2 スクールカウンセラー配置校の立場から
                      神戸市立駒ケ林中学校 校長 清水孝暉

 スクールカウンセラー制度につきましては、結論から申し上げますと、是非ともこの制度は継続してほしいということを強く要望します。昨今の社会情勢や学校が直面している多くの課題から見ても、殆どの学校はこの制度の継続を望んでいるのが現実だと思います。

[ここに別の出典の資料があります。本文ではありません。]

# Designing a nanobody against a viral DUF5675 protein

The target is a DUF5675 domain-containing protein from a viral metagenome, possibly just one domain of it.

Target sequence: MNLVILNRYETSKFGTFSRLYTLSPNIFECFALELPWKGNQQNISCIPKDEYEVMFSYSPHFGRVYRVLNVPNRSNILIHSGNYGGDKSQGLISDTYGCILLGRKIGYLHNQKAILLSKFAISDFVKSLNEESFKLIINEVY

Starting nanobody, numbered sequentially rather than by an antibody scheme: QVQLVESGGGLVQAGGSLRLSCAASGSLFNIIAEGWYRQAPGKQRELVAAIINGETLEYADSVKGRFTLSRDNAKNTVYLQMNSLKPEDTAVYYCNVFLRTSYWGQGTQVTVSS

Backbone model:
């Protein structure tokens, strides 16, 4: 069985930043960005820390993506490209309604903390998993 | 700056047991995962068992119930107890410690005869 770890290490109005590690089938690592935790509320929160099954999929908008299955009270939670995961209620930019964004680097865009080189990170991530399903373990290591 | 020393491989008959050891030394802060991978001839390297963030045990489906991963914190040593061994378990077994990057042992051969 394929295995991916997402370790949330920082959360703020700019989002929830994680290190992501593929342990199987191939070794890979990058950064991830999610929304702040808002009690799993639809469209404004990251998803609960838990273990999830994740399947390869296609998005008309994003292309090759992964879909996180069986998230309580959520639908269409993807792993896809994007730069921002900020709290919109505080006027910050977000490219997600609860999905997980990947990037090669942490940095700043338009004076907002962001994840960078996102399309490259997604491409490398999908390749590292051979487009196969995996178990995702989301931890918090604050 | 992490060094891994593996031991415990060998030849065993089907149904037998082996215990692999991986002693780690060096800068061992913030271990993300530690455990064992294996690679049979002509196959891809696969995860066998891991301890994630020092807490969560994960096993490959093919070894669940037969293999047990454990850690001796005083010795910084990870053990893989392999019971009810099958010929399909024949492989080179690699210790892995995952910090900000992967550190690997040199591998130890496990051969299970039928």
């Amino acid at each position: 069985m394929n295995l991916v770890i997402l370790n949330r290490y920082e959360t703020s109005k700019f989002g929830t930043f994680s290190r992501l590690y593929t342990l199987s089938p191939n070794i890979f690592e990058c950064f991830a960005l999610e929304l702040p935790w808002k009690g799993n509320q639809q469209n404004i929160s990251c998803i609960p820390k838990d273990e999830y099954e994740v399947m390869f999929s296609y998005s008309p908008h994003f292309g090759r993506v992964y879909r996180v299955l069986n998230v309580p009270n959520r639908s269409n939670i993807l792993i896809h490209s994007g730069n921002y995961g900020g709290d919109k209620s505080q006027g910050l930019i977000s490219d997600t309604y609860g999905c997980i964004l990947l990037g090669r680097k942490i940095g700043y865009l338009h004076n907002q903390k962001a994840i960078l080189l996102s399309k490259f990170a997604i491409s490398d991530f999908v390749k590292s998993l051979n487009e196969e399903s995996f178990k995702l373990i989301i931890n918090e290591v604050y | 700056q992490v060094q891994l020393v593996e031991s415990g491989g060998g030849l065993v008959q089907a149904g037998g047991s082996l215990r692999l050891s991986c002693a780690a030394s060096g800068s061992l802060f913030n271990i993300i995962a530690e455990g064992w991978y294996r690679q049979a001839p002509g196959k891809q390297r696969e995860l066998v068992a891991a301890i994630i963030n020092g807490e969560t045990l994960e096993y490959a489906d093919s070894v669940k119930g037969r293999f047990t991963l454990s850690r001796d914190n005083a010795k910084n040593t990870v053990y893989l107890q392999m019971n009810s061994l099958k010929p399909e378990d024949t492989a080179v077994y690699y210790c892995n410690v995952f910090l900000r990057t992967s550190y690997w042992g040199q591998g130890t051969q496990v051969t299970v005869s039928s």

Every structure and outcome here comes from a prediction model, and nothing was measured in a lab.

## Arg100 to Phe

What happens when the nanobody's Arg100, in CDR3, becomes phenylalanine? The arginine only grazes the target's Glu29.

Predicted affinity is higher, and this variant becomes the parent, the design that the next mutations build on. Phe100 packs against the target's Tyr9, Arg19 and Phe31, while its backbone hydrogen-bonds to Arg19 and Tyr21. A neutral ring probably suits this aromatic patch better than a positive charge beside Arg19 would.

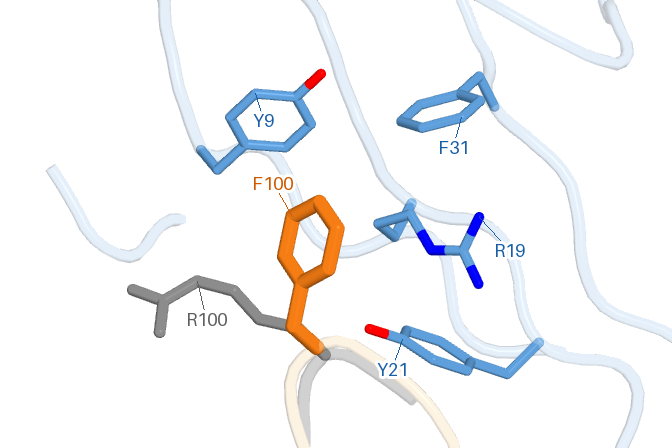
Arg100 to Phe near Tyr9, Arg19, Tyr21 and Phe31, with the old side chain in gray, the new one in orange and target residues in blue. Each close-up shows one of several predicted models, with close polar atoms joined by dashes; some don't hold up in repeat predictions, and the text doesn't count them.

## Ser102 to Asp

 はじめに個人的なことで恐縮ですが、私は20数年前に担任として不登校生に関ったことがあります。その時はどうにも打つ手立てがわかりませんでした。「家からは出ない。担任と話をしようとしない。」といった具合で事態は止まってしまいました。そして、その状況は長く続きました。その後も転勤でいろんな学校で勤務をしましたが、似たような状況があるもののあまり進展はありませんでした。そして、数年後のことですが「巡回アドバイザーという制度があり、そこの先生方は不登校の生徒についても高度な知識を持って指導にあたっておられる。」ということをお聞きしました。早速、連絡をとり、こういう生徒がいるということで相談をさせて頂きました。そのときに巡回アドバイザー(臨床心理士)の先生は担任の話に対して「そうですか。難しいことですね。そうです。それでいいんですよ。その場合はこうして下さい。」などと、その裏付けとなる理由も話しながら非常に明快に指導して頂きました。その結果それぞれの担任は今まで、もやもやしていたものが吹っ切れたといいますか、肩の荷がおりたといいますか気分が軽くなり、しかも自信を持って対応できるようになりました。なぜ自信を持って対応できるようになったかを振り返ってみますと、スクールカウンセラーは担任にとって実行可能なことを実に明快に指示して頂いたからではないかと思っています。その後、こういった知識や理論はいずれ多くの教師にとっても必ず必要になってくると考え、職員研修という形で貴重な話を聞かせて頂くことになりました。これが私にとっては今でいうスクールカウンセラーとの初めての出会いで、すごく感動したことを覚えています。
 配置期間につきましては2年では短いと思います。何年あればいいという問題ではないと思いますが、できるだけ長いほうがいいと思っています。1校に1人、全校配置という声も聞きますが、例えば神戸市立の中学校だけでいいますと82校でなんとかなりそうな気もしますが、全国では小学校と中学校だけでも国公立私立をあわせて、3万5千校以上あるわけですからこれだけの人数を確保することは、現実問題として難しいでしょう。従って、今の状況を改善しながらできるだけ多くの学校が活用できる方法を考えていくことが大切かと思います。
 先ほど申しましたように、巡回アドバイザーという制度がありましたが、今はなくなっています。活用が少なかったためになくなったということを聞いています。多分多くの方々にまだその存在が十分に知られていなかったのではないでしょうか。その後教育相談指導室や総合判定会議などと変わってきています。諸般の事情により止むお得ないと思いますが、心の問題に関しては2年や3年で変わるのではなく、長い目で、長いスタンスで見守って頂けることを願っています。本校の場合でも2年目にしてやっとしっくりいきはじめたかなという印象を持っており、期限後も連絡をとって指導を受けたいと考えている課題もあります。
 スクールカウンセラーの更なる活用ということにつきましては、この制度が始まって間もないということや受入れる側としましても、初めてのことなのでスクールカウンセラーがどのようなことをどの程度までやって頂けるかなど、最初は暗中模索の状態でした。スクールカウンセラーの側にとっても同じではなかったかと思います。現在では少しはデータもあると思いますので、それらも参考にして十分な話し合いをすることが、まず大切だと思います。
 スクールカウンセラーの仕事はいわゆる「相談」が中心だと思いますが、その他「講演」のほかにも「音楽療法」「ピア・カウンセリング」「ストレス・マネジメント」「エンカウンター」その他いろんなことがあるということをごく最近知り、30年前とはずいぶん変わってきたなという認識です。勿論スクールカウンセラーにはそれぞれ専門の分野があり違った面があると思います。
 スクールカウンセラーは「学校にあまり踏み込まないように」ということで、ずいぶん気をつかっておられるようですが、そういう点を踏まえたうえでスクールカウンセラー・行政・学校がそれぞれの立場で検討し、更に、合同で話し合う。それを継続し改善し、お互いが協力・連携することによって道は開けると思います。そしてこの制度が安定し、定着することを願っています。